赵欣然闻言回头望他一眼,语气莫名,“愚蠢......至极?”
下一秒,忽然笑了笑。
“小朋友,如果我是你,只会感到庆幸。”
“毕竟世上还有那么一个人关心她,还能感受到她消失了的既定事实。”
不过短短一句话,却好像把什么东西激发了,如齿轮复位转动,亦如枷锁再度加身。
毫无征兆地,格外怪异的一幕就这样发生了。
陆迟浑身开始止不住的颤抖,起初是头部,很快就遍及到全身各处,整张脸纠成一团略显狰狞,仿佛在承受着什么无法形容的精神折磨。
许是为了缓解压力,他当机立断挥拳砸向旁边的墙面,毫不收力的几拳下去,厚重声不断袭来,手上就泛起紫青血雾。

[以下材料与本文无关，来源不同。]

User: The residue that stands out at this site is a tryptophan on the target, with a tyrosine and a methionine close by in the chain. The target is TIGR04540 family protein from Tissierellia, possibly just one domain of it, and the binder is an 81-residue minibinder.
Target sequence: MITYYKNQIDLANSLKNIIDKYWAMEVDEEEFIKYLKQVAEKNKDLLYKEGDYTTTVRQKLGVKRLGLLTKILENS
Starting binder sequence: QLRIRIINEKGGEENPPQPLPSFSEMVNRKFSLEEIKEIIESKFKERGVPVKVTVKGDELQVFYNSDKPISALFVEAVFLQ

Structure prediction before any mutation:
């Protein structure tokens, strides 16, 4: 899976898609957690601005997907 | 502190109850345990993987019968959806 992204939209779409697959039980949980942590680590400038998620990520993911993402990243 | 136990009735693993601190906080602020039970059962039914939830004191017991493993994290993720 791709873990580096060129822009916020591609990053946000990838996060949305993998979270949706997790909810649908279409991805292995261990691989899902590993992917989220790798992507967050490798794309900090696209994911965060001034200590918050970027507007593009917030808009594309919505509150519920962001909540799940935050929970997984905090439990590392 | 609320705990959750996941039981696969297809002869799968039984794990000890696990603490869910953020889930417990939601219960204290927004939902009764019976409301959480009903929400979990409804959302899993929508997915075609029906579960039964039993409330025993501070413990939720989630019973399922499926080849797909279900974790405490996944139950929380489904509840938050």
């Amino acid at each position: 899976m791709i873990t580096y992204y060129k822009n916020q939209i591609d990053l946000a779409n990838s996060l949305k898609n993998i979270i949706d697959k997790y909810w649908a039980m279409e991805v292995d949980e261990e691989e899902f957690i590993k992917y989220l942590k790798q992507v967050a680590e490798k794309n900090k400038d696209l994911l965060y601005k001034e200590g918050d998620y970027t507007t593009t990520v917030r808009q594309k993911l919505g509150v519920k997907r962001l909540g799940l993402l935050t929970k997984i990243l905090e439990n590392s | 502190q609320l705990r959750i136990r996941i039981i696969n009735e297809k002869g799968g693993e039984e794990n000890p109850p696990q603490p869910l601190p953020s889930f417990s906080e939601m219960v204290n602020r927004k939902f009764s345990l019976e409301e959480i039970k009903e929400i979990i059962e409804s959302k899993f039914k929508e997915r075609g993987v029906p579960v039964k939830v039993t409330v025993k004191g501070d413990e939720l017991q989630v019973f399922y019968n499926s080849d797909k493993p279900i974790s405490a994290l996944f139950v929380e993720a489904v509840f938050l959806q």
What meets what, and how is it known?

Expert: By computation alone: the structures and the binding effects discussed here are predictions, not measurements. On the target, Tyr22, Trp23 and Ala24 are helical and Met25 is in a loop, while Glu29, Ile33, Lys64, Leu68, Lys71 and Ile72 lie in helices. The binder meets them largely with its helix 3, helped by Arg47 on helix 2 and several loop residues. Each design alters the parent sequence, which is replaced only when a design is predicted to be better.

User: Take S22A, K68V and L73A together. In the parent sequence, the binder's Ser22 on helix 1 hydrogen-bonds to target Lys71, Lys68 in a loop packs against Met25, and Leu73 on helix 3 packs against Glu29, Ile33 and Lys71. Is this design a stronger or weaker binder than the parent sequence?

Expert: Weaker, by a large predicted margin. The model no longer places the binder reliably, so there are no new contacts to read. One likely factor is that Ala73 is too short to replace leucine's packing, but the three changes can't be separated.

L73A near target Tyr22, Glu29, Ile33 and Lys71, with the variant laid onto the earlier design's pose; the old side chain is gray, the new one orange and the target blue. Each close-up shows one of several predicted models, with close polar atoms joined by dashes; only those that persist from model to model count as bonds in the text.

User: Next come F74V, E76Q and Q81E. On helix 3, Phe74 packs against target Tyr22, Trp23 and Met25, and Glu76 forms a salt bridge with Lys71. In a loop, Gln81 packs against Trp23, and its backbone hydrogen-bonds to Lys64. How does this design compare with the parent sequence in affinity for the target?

可他像是感受不到疼痛一样,不知疲倦,竟没有半点收手的意思。
当持续了好几分钟,终于意识到罪魁祸首,倏地看向几步外镇定如初的赵欣然,眼里跳跃着看不见的无穷怒焰。
几番挣扎后,吐出一口浊气,还是强迫自己缓缓坐下。
整个身子逐渐蜷缩在一起,双手牢牢环抱膝盖,试图钳制住自己的所有行动。
只不过,全身上下仍在不受控制的小频率颤抖。
清晰可见,手背上的血肉模糊以及墙面上的红白相融,逐渐凝固。
一时间,屋内静得异常。
......
面对如此反常一幕,赵欣然自始至终也没任何反应。
不知何时,她坐在床头好整以暇观望,还隐隐带有煽风点火的意味。
“你很妒忌他,甚至妒忌到了痛苦的程度。”
“只因他做到了,你没有做到的事。”
“你也许在想,为什么那个人不能是你,为什么你没能看出,他都能看出的事实真相。”
“你也许还在想,她临死前到底经历了什么,为什么没能陪在她身边......”
话说到这里,陆迟却已经给不出丝毫回应。
在没人能看见的地方,他眼里干涩一片,血丝遍布,嘴巴鼻子同时张开,却只有出气没有进气,仿佛连呼吸都只能感到恶心。
因长时间没有得到换气,脸色涨红又惨白,尤为骇人。
“绝对感性,共情能力太强,反而只会加深你的痛苦。”
陆迟仍埋着头,亢奋逐渐褪去,整个人变得低沉下来。
那双眸子却空洞一片,很难再找到焦距。
不知过去了多久,时间流逝得缓慢又煎熬。
心跳声,才步入平稳。
赵欣然视线始终不曾移开,那道身影就这样瘫坐在地垂着头,看不清脸上神色,却也不见先前异状。
她忽地妩媚一笑,主动开口打破这份诡异平静。
“平生罕见的自制力,已经强到一种极其恐怖的程度。”
语气很轻,却藏不住惊叹。
“不过......”
陆迟还未彻底缓过神来,耳旁传来的下一句,不禁令他灵魂都为之一颤。
“你的病情,似乎比我预料中还要严重。”
......
......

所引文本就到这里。